If the Latter-day Saint home is the place where we model to the next generation constructive and holy engagement with the world, then homes filled with angry, accusatory behavior in politics and other areas of life will pass along to the next generation the spiritually poisonous notion that cathartic blame and accusation are more likely to lead us to truth than are patient and charitable approaches to inquiry. And it should come as no surprise, then, that youth experiencing normal challenges in matters of faith will turn to individuals and communities that compulsively indulge in anger and accusation in what they consider to be pursuit of truth. In 2020, as American Latter-day Saints approach another presidential election, we would do well to reflect upon the prophetic counsel of Thomas S. Monson, whose 2009 general conference talk given near the outset of widespread social media adoption predated research demonstrating that anger is the most rapidly-spreading emotion on social media platforms.
Finally, we should consider the imagery of Enoch’s vision in Moses 7. The object employed by Satan to veil the earth in darkness is not a curtain of any kind, but rather a chain; he laughs not because he views his work as frivolous, but because his work is easy due to the willingness of so much of humanity to forfeit their own agency for the opportunity to serve as links in the great blinding chain of the accuser. If hell can be characterized by the absence of healing and reconciliation, then history demonstrates that societies consumed with anger and accusation are very literally hell on earth, and functional case studies of the process Satan envisioned for destroying agency.
Perhaps the most stark and poignant Latter-day Saint prophetic witness of the effects of anger on the soul was President Joseph F. Smith, whose life story included viewing, as a child, the dead bodies of his martyred father and uncle, contemplating murder in a discussion with a Missouri resident, beating a neighbor with a cane, and experiencing the agony of an explosive and contentious divorce.
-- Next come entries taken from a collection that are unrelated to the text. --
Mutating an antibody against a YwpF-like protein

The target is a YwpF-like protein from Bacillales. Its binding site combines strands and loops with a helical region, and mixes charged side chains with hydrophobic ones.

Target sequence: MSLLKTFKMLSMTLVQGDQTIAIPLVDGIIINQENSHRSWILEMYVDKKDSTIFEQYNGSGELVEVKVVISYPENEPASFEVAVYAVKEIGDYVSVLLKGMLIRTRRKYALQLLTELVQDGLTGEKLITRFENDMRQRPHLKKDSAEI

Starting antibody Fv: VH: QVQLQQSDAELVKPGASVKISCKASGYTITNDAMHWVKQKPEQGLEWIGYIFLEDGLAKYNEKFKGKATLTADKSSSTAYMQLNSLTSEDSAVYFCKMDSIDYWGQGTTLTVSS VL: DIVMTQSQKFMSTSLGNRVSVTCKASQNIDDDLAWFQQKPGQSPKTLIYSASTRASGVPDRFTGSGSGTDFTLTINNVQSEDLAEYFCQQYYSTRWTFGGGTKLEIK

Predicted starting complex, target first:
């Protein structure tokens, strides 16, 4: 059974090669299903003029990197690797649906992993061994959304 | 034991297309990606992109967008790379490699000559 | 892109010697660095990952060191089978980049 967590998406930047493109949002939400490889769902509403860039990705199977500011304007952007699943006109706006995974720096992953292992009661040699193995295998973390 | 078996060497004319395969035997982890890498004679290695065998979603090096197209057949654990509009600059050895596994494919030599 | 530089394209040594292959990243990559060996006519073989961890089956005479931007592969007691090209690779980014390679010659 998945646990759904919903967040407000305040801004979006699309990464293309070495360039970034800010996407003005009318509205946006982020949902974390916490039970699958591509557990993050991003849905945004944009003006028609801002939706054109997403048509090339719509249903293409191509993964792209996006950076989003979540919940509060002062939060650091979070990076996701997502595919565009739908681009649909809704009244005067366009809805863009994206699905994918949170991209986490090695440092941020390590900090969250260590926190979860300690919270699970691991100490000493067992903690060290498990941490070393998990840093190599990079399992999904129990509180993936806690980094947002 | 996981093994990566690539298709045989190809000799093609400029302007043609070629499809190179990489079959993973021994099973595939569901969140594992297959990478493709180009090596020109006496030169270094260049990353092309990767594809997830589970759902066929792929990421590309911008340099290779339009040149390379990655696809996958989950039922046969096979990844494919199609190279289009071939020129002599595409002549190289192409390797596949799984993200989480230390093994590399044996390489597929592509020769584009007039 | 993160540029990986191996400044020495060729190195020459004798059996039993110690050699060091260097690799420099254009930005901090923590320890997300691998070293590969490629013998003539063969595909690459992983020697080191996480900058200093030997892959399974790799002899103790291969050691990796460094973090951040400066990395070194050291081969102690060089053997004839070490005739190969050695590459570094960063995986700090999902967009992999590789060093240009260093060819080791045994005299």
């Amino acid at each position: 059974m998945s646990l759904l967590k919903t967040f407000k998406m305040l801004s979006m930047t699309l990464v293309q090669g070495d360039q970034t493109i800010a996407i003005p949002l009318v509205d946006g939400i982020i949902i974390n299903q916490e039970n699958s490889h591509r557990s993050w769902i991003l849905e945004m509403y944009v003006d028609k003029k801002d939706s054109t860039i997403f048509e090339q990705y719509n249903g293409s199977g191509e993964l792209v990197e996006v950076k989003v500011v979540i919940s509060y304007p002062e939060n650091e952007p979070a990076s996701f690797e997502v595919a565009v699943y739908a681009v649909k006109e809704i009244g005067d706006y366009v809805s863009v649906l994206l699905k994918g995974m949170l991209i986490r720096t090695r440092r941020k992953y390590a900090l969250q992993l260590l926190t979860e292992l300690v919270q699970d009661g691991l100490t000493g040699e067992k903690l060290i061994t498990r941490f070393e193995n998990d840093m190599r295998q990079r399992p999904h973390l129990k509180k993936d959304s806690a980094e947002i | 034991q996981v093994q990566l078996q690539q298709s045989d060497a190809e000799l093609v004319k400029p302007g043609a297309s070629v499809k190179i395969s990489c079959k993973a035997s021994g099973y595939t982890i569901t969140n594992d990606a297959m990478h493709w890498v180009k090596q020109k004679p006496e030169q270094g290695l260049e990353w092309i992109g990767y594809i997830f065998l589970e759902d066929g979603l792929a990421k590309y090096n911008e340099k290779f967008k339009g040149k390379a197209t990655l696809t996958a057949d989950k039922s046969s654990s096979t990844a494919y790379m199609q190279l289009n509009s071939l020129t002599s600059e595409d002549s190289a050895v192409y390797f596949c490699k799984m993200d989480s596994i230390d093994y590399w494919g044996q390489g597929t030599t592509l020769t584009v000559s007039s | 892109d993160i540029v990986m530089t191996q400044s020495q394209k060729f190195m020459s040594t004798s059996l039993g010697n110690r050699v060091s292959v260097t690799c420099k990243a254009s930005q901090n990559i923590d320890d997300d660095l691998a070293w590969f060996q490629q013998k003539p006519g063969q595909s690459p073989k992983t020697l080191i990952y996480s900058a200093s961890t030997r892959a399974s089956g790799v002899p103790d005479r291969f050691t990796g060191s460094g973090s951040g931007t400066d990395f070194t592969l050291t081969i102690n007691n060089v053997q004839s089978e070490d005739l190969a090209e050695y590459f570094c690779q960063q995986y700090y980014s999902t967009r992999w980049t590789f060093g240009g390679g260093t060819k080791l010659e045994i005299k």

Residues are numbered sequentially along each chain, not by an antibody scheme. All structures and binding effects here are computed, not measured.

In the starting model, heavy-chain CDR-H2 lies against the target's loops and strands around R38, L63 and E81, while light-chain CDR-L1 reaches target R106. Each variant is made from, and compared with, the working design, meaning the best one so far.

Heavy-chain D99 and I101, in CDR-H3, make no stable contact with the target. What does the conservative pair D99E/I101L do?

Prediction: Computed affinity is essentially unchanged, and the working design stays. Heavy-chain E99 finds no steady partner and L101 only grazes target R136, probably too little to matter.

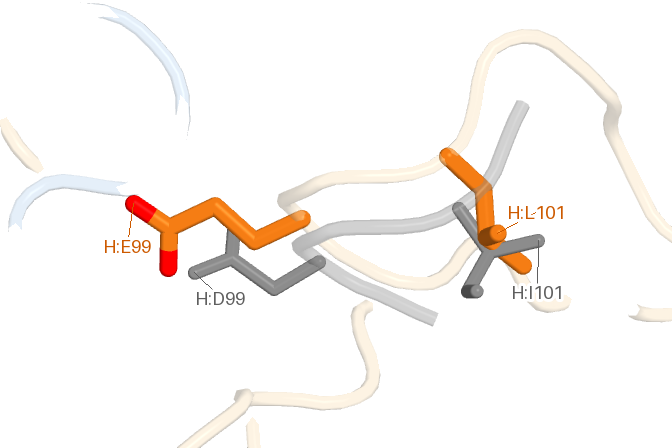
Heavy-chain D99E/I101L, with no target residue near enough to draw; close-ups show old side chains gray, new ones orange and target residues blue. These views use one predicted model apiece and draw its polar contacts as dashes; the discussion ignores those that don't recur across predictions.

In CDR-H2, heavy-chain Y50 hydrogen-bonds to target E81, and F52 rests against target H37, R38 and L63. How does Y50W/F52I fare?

To his wife Julina he reflected, “I have had some little time for sober reflection on my past experience . . . I deeply regret many foolish, wrong, impetuous actions . . . but the question is could I do better to [pass through] the same ordeals again. I hope so but I do not know.” Echoing Seneca, President Smith was able to see anger clearly and to “estimate it at its real value.” With the wisdom of age, President Smith would counsel the Saints:
“It is extremely hurtful for any man holding the Priesthood, and enjoying the gift of the Holy Ghost, to harbor a spirit of envy, or malice, or retaliation, or intolerance toward or against his fellowmen.
We ought to say in our hearts, let God judge between me and thee, but as for me, I will forgive. I want to say to you that Latter-day Saints who harbor a feeling of unforgiveness in their souls are more guilty and more censurable than the one who has sinned against them. Go home and dismiss envy and hatred from your hearts; dismiss the feeling of unforgiveness; and cultivate in your souls that spirit of Christ which cried out upon the cross, ‘Father, forgive them; for they know not what they do.’ This is the spirit that Latter-day Saints ought to possess all the day long.”